WHAT THE EXERCISE ASKS ->
Please read the records below and return each line holding the string "nanobody".

EXERCISE DATA ->

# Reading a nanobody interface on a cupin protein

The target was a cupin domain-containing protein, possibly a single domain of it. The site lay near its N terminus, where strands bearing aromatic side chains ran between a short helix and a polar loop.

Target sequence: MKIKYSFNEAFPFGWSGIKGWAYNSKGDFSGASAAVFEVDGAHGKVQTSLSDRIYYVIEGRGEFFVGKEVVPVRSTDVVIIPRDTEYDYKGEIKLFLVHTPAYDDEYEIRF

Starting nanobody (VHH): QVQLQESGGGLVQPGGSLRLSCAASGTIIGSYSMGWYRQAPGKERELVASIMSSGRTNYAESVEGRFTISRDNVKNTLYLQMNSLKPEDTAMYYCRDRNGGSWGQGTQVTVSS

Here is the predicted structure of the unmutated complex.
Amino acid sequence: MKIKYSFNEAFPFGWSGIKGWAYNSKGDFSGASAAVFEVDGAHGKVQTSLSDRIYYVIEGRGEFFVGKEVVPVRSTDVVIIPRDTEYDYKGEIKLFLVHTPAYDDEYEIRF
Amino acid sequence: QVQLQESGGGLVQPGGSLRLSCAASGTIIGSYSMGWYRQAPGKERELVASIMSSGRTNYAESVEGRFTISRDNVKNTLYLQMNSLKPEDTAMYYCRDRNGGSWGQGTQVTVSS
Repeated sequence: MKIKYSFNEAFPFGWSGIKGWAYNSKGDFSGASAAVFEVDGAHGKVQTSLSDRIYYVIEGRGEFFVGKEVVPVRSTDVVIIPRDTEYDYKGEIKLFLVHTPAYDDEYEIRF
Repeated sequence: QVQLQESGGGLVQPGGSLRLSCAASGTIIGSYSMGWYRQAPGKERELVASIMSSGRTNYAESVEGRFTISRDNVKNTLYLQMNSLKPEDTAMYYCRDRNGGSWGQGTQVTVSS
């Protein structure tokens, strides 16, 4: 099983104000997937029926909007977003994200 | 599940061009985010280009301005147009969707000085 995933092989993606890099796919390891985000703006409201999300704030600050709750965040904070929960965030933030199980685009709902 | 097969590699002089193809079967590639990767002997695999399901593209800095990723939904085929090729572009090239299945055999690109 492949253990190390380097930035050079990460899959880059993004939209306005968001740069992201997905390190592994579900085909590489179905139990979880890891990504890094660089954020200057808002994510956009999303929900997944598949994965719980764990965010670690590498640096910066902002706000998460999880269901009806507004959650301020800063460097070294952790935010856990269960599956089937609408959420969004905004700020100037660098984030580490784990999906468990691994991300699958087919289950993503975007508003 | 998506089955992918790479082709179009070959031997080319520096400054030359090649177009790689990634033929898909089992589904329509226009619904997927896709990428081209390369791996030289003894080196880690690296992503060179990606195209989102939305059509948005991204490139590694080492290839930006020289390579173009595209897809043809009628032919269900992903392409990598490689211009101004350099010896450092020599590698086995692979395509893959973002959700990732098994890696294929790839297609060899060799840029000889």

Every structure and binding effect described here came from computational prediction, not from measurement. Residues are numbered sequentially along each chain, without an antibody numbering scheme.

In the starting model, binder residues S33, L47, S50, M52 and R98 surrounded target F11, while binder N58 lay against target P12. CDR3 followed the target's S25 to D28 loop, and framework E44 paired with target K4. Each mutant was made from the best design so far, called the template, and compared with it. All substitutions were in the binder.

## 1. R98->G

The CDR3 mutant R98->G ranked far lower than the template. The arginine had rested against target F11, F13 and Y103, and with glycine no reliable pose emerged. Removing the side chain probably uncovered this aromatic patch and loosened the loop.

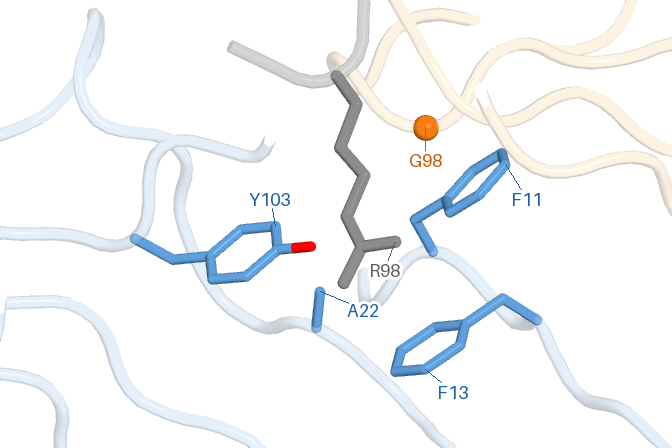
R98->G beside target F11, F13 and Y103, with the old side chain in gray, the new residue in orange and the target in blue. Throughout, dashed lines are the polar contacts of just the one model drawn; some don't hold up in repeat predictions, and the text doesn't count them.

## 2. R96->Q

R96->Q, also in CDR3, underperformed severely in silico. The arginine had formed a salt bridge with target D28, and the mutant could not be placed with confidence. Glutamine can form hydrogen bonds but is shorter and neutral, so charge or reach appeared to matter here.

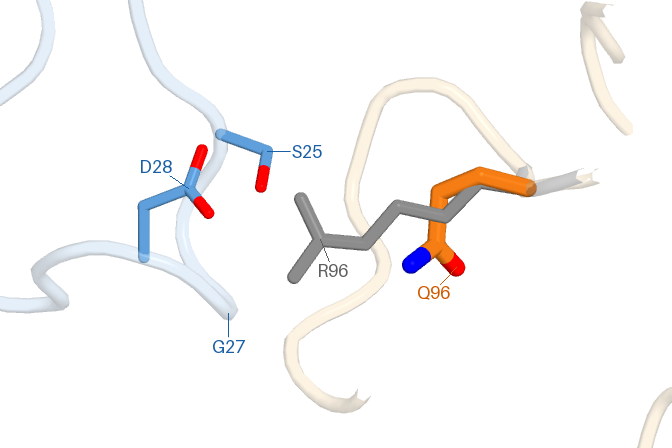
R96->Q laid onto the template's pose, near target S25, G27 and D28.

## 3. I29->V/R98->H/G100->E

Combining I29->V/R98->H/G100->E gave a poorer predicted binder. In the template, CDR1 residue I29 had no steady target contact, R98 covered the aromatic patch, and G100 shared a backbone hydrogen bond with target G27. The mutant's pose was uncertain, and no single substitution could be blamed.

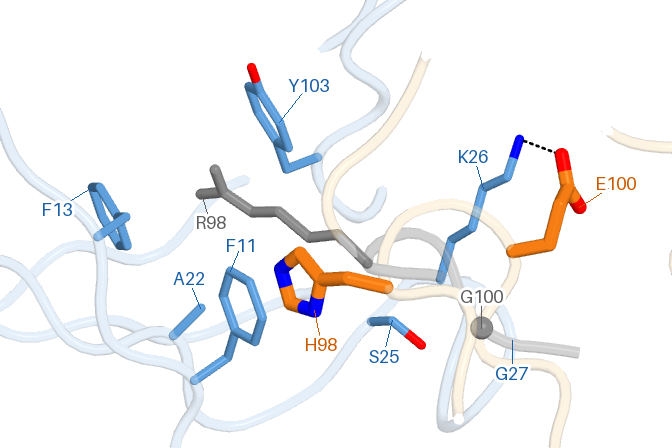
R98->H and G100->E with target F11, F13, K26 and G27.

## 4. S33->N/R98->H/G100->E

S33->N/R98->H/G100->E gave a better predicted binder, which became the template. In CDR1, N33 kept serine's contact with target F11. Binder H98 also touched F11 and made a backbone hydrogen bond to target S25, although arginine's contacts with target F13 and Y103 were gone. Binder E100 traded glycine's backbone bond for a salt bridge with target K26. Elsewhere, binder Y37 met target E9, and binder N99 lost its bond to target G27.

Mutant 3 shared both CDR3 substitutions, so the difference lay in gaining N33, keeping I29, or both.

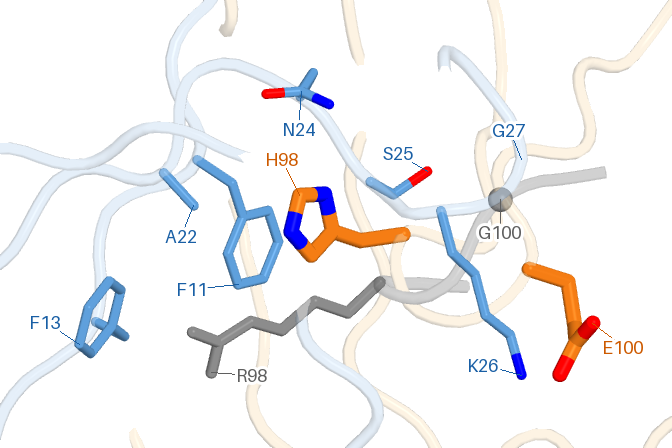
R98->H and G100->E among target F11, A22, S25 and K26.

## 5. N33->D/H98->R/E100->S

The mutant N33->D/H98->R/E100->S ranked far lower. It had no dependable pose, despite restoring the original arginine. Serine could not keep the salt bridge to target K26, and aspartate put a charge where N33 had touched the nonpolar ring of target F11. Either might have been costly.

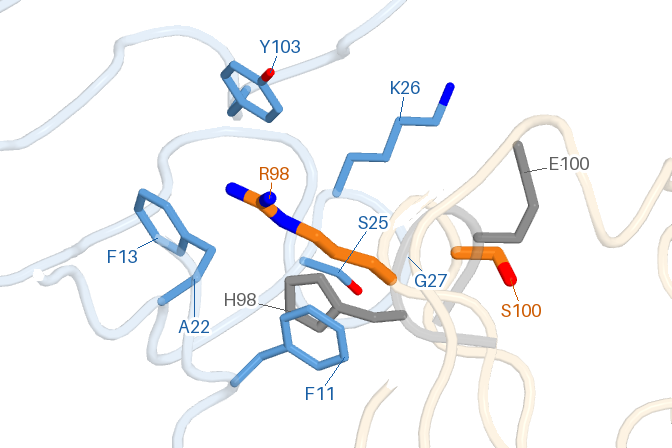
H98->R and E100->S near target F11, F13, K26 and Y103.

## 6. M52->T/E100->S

ANSWER TO THE EXERCISE ->
# Reading a nanobody interface on a cupin protein
Starting nanobody (VHH): QVQLQESGGGLVQPGGSLRLSCAASGTIIGSYSMGWYRQAPGKERELVASIMSSGRTNYAESVEGRFTISRDNVKNTLYLQMNSLKPEDTAMYYCRDRNGGSWGQGTQVTVSS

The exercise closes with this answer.